• _WORK REQUEST_
What is needed is a word-for-word copy of the lines below from the one with "L15Y among target" through the one with "N35F near target Leu153 and Asn154.", both included, with every picture left out.

• _DATA SUPPLIED_
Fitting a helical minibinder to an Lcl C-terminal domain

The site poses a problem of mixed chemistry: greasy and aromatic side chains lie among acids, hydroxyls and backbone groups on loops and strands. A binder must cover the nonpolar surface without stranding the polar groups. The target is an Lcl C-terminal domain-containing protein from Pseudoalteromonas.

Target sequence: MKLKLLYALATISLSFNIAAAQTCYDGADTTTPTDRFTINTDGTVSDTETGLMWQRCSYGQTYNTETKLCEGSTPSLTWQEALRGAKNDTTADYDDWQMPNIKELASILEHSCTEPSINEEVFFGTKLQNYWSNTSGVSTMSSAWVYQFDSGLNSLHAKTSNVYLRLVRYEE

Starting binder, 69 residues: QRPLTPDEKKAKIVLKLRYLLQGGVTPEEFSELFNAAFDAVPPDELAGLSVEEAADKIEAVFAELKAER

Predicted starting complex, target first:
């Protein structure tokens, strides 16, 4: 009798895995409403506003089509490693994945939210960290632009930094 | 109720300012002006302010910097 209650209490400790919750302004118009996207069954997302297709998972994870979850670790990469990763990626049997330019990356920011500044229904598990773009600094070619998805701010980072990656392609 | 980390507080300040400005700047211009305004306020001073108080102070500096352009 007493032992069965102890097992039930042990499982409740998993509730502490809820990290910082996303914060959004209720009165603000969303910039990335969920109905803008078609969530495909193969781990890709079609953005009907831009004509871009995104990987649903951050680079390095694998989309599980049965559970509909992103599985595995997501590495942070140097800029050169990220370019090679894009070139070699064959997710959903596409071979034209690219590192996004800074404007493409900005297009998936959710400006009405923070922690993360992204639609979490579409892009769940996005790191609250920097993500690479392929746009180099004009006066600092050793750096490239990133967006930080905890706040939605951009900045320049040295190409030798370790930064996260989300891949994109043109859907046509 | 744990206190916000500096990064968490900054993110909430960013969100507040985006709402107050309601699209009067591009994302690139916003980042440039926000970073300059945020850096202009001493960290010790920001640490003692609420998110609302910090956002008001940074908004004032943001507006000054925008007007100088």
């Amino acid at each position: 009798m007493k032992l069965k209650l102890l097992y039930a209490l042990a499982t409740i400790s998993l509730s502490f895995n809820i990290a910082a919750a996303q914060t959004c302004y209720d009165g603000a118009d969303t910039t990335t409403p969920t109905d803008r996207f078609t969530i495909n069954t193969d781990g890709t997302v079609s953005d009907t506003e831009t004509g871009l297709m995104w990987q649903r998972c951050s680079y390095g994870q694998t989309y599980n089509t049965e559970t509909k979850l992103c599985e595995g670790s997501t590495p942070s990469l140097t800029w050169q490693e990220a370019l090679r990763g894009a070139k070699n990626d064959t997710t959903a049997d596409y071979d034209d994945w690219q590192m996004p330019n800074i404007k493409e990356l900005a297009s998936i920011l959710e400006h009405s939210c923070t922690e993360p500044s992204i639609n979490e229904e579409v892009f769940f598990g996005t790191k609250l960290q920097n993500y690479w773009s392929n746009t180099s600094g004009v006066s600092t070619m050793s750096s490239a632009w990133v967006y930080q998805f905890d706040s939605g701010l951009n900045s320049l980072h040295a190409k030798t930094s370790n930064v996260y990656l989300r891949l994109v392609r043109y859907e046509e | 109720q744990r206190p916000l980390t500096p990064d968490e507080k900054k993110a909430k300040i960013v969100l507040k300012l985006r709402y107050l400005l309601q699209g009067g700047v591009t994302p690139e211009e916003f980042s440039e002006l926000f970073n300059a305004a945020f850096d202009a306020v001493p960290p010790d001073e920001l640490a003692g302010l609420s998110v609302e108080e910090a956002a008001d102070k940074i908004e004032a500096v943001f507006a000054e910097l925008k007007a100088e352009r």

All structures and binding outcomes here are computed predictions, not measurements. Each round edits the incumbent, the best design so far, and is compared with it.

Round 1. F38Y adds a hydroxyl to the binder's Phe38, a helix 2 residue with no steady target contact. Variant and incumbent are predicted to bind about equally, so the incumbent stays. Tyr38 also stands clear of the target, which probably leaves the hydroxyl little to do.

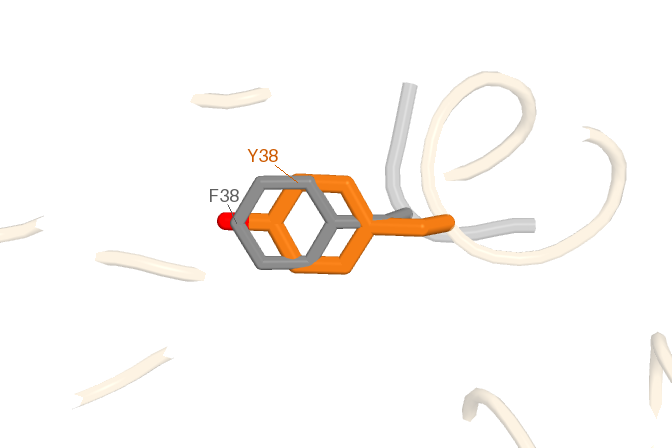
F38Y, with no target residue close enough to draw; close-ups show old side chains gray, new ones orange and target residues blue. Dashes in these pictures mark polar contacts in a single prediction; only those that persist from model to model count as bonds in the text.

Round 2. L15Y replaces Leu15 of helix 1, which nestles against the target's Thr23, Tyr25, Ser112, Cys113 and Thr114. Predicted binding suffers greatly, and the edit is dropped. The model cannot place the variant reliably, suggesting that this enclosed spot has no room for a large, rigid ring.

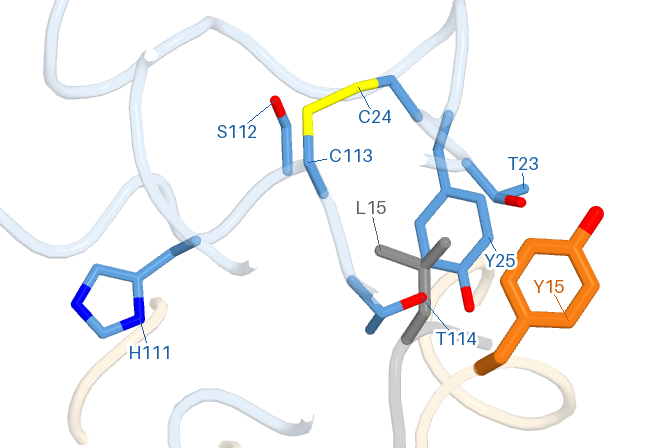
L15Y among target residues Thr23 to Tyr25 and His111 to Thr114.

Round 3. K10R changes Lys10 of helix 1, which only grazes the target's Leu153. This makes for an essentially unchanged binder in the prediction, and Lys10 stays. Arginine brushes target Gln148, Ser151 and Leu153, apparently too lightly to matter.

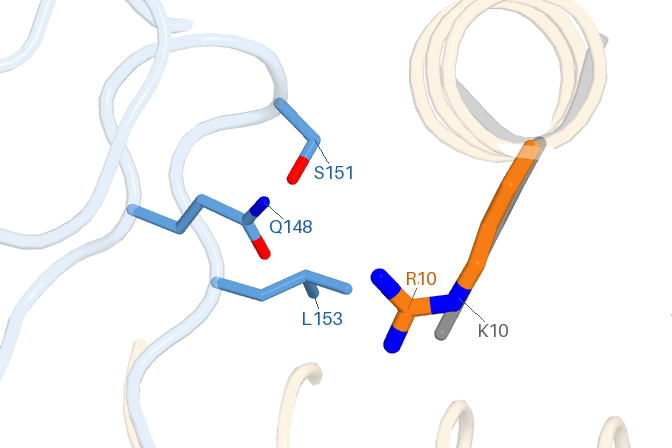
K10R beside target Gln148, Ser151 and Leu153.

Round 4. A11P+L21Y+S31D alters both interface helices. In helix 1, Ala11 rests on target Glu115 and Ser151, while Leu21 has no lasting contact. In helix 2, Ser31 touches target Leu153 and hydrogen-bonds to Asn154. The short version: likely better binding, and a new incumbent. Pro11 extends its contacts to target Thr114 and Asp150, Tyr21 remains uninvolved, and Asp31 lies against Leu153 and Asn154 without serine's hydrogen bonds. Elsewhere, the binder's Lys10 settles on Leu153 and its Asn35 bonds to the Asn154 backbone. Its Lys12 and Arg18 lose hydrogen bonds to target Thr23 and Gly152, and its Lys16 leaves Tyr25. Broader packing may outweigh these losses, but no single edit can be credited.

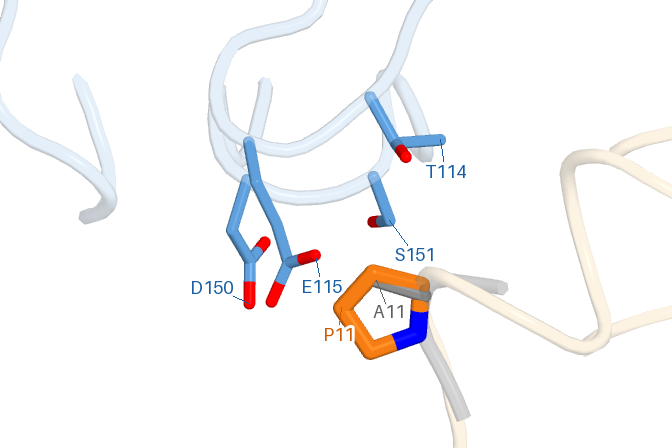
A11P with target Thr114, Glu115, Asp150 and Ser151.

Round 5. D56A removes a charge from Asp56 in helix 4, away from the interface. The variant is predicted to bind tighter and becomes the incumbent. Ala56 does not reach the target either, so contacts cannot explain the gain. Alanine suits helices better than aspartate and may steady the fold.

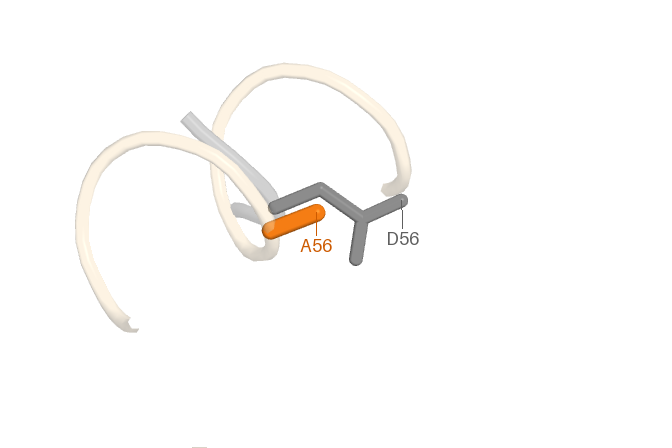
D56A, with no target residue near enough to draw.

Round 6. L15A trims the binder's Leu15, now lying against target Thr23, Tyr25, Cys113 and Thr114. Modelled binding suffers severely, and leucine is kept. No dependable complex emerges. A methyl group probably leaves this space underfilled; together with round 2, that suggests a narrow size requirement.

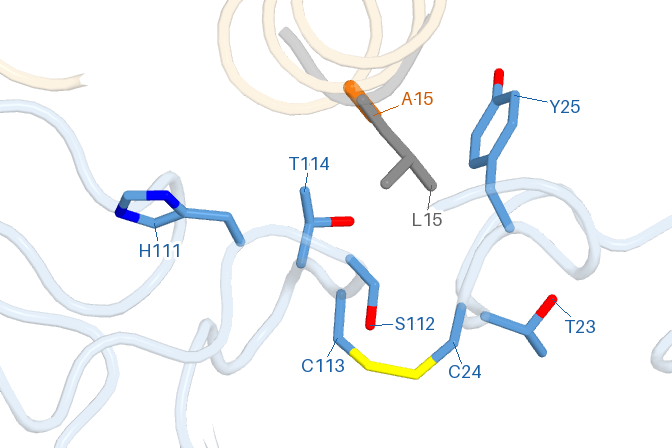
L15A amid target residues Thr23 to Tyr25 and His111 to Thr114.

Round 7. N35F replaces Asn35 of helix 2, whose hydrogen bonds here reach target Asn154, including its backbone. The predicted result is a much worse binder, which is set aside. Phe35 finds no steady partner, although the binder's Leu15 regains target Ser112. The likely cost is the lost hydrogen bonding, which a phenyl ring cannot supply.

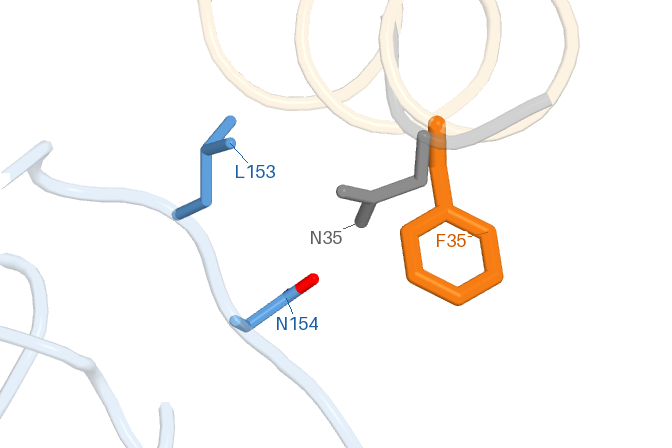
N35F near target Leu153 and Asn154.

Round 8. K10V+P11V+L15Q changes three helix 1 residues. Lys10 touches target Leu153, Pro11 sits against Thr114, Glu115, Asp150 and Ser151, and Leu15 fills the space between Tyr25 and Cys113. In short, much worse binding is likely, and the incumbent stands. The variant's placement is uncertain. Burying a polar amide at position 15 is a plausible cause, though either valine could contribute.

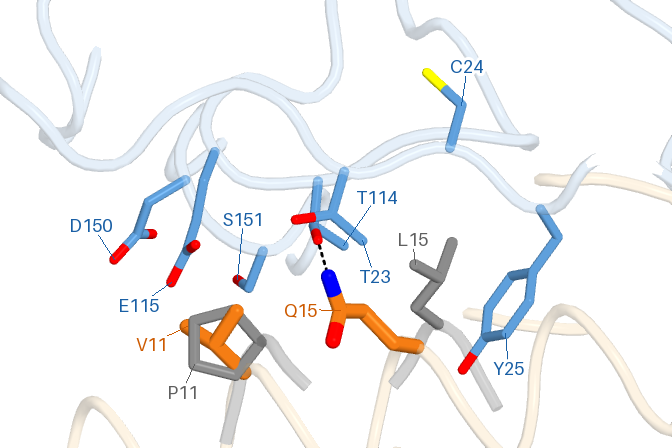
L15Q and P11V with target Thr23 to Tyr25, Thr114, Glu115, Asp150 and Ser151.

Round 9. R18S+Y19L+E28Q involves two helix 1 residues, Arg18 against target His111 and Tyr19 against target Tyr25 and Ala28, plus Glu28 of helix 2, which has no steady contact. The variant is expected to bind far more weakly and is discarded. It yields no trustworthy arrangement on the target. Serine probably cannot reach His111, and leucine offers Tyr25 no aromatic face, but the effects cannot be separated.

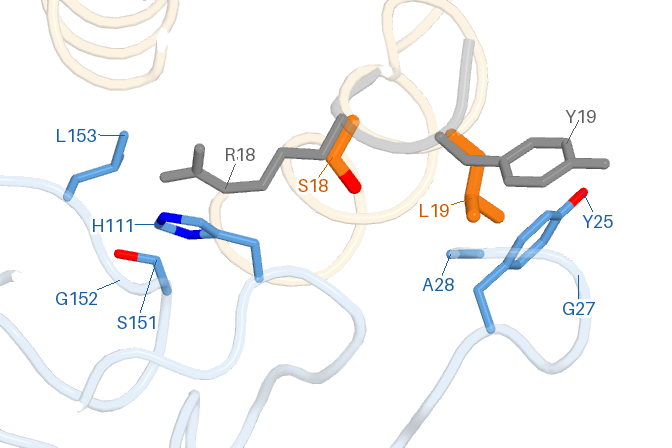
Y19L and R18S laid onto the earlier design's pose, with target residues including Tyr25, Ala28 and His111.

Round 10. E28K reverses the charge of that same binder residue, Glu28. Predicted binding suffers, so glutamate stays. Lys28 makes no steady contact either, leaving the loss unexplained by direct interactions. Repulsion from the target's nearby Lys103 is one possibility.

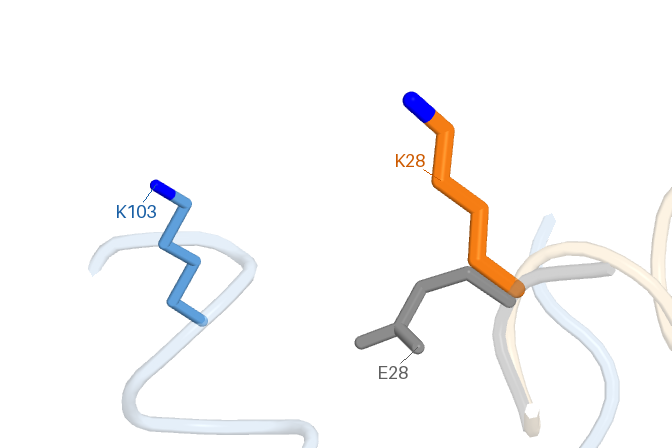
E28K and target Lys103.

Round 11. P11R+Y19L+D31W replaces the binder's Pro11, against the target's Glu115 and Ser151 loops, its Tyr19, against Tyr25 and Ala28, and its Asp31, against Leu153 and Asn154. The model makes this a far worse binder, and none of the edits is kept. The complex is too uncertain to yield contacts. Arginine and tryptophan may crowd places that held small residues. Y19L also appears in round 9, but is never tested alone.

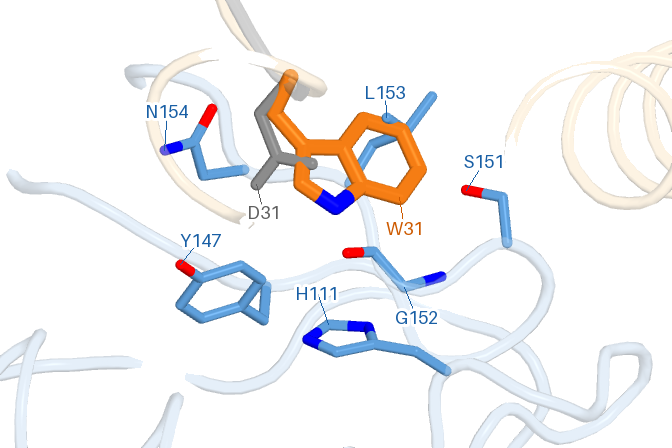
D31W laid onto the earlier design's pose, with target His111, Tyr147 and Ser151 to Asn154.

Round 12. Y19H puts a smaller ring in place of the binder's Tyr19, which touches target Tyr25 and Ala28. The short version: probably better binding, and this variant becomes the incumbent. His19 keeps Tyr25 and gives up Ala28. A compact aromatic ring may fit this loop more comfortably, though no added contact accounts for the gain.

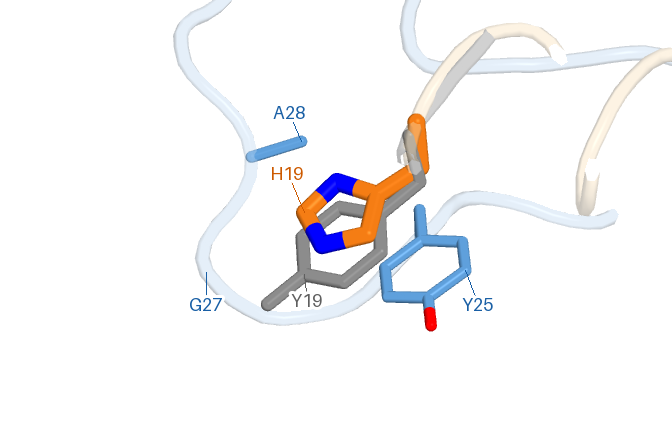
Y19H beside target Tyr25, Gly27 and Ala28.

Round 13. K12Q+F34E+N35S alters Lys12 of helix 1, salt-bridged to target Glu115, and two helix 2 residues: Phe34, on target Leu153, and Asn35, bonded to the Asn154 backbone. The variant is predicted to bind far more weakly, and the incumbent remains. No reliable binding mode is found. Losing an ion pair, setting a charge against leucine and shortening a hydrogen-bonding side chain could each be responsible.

• _ANSWER SECTION_
L15Y among target residues Thr23 to Tyr25 and His111 to Thr114.

Round 3. K10R changes Lys10 of helix 1, which only grazes the target's Leu153. This makes for an essentially unchanged binder in the prediction, and Lys10 stays. Arginine brushes target Gln148, Ser151 and Leu153, apparently too lightly to matter.

K10R beside target Gln148, Ser151 and Leu153.

Round 4. A11P+L21Y+S31D alters both interface helices. In helix 1, Ala11 rests on target Glu115 and Ser151, while Leu21 has no lasting contact. In helix 2, Ser31 touches target Leu153 and hydrogen-bonds to Asn154. The short version: likely better binding, and a new incumbent. Pro11 extends its contacts to target Thr114 and Asp150, Tyr21 remains uninvolved, and Asp31 lies against Leu153 and Asn154 without serine's hydrogen bonds. Elsewhere, the binder's Lys10 settles on Leu153 and its Asn35 bonds to the Asn154 backbone. Its Lys12 and Arg18 lose hydrogen bonds to target Thr23 and Gly152, and its Lys16 leaves Tyr25. Broader packing may outweigh these losses, but no single edit can be credited.

A11P with target Thr114, Glu115, Asp150 and Ser151.

Round 5. D56A removes a charge from Asp56 in helix 4, away from the interface. The variant is predicted to bind tighter and becomes the incumbent. Ala56 does not reach the target either, so contacts cannot explain the gain. Alanine suits helices better than aspartate and may steady the fold.

D56A, with no target residue near enough to draw.

Round 6. L15A trims the binder's Leu15, now lying against target Thr23, Tyr25, Cys113 and Thr114. Modelled binding suffers severely, and leucine is kept. No dependable complex emerges. A methyl group probably leaves this space underfilled; together with round 2, that suggests a narrow size requirement.

L15A amid target residues Thr23 to Tyr25 and His111 to Thr114.

Round 7. N35F replaces Asn35 of helix 2, whose hydrogen bonds here reach target Asn154, including its backbone. The predicted result is a much worse binder, which is set aside. Phe35 finds no steady partner, although the binder's Leu15 regains target Ser112. The likely cost is the lost hydrogen bonding, which a phenyl ring cannot supply.

N35F near target Leu153 and Asn154.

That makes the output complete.